Commentary

Privacy Group Wants New Cross-Device Tracking Regulations

Advocacy group Electronic Privacy Information Center is calling on the Federal Trade Commission to require ad companies to obtain explicit consent from consumers before tracking them across more than one device.

The privacy watchdog also is urging the FTC to require ad companies using cross-device tracking to explain what information they collect and share, minimize the data collected, and allow consumers to access information about themselves.

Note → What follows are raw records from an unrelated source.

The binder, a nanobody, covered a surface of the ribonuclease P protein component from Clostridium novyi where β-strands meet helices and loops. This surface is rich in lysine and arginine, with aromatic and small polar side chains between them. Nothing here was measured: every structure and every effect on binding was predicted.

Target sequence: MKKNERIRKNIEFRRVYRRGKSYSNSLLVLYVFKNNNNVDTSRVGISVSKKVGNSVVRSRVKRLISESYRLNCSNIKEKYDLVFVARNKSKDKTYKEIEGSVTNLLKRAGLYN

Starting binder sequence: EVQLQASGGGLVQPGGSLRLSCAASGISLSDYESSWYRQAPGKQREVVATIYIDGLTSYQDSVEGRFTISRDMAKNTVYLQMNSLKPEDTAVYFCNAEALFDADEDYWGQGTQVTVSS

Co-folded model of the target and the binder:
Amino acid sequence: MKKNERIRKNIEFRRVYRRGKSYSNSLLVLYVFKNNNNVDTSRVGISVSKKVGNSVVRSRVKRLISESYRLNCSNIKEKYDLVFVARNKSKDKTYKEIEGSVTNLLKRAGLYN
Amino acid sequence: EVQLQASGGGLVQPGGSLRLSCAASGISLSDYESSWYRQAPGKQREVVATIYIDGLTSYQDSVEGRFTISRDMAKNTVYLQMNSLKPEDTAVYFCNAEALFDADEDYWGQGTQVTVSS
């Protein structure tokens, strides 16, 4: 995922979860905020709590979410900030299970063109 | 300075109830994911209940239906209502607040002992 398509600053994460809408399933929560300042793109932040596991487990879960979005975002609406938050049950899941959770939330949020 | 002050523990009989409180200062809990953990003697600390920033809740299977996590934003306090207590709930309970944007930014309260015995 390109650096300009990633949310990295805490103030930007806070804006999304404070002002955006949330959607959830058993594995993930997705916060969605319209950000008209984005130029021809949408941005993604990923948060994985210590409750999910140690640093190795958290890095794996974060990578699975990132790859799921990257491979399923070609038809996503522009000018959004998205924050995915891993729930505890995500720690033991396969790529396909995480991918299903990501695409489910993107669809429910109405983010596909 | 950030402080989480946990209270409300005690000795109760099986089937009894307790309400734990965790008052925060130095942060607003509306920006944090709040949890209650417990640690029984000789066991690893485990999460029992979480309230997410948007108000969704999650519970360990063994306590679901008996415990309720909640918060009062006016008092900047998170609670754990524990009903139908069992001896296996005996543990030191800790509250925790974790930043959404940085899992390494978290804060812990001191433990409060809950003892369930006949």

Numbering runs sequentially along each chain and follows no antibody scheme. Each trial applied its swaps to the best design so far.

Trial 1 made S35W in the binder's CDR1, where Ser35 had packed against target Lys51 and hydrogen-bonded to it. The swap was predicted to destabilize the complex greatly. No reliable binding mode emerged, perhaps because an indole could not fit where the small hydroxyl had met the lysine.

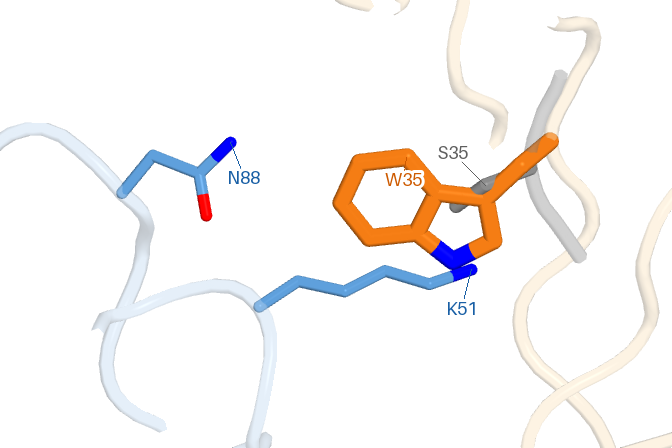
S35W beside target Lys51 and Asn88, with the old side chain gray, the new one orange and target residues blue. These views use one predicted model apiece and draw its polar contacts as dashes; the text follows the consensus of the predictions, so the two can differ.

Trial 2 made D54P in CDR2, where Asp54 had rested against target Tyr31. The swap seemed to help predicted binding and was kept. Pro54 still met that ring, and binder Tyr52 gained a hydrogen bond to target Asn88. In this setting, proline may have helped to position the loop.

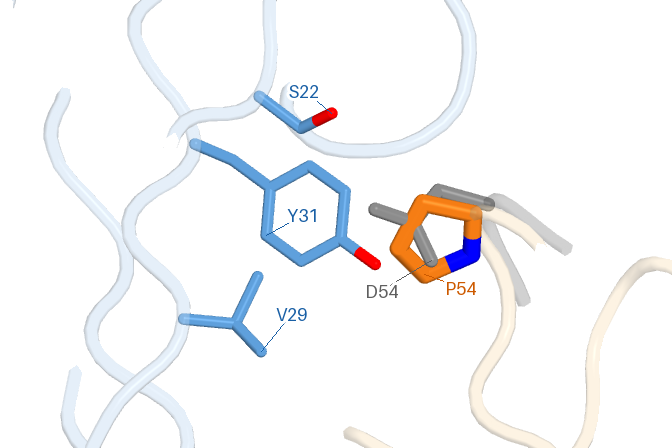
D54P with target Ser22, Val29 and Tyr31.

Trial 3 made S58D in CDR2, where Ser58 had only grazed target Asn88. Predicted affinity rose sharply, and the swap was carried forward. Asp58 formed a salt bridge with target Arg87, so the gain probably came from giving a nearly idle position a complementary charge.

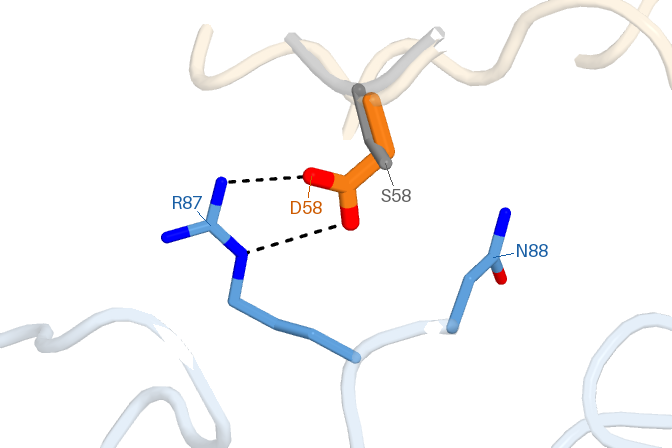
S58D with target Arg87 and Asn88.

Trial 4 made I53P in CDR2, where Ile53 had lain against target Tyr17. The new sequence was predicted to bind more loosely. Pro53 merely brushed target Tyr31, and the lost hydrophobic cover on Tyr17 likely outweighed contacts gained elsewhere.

EPIC makes the request in written comments following up on last month's workshop in cross-device tracking. "One clear message from the FTC’s Cross-Device Tracking Workshop is that consumers lack meaningful control over this intrusive business practice," the organization writes. "Compounding the secrecy of these practices, companies that engage in cross-device tracking collect vast amounts of personal, sensitive information."

The organization criticizes the ad industry's attempts to notify consumers about tracking via lengthy privacy policies, arguing that this approach is flawed for several reasons. One is that consumers who want to use a company's services have no choice other than to accept its policy. Another is that the lengthy online documents don't actually give people "substantive" privacy protections.

"Consumers are rational actors and understand that it is nonsensical to click through 100 privacy settings or read policy statements longer than the US Constitution when there is no practical benefit to them," EPIC writes.

Companies that track consumers across devices tend to rely on two basic methods -- device fingerprinting, and log-ins. Fingerprinting, involves tracking users based on the characteristics of their devices; log-ins relies on compiling data about users who have signed in to sites or services.

The advocacy group Center for Democracy & Technology said in October that device fingerprinting is especially problematic, because it's not obvious to users. But EPIC argues in its comments that both methods warrant regulation, noting that tracking people based on log-in data "directly relies on personally identifiable information, which necessarily implicates privacy interests."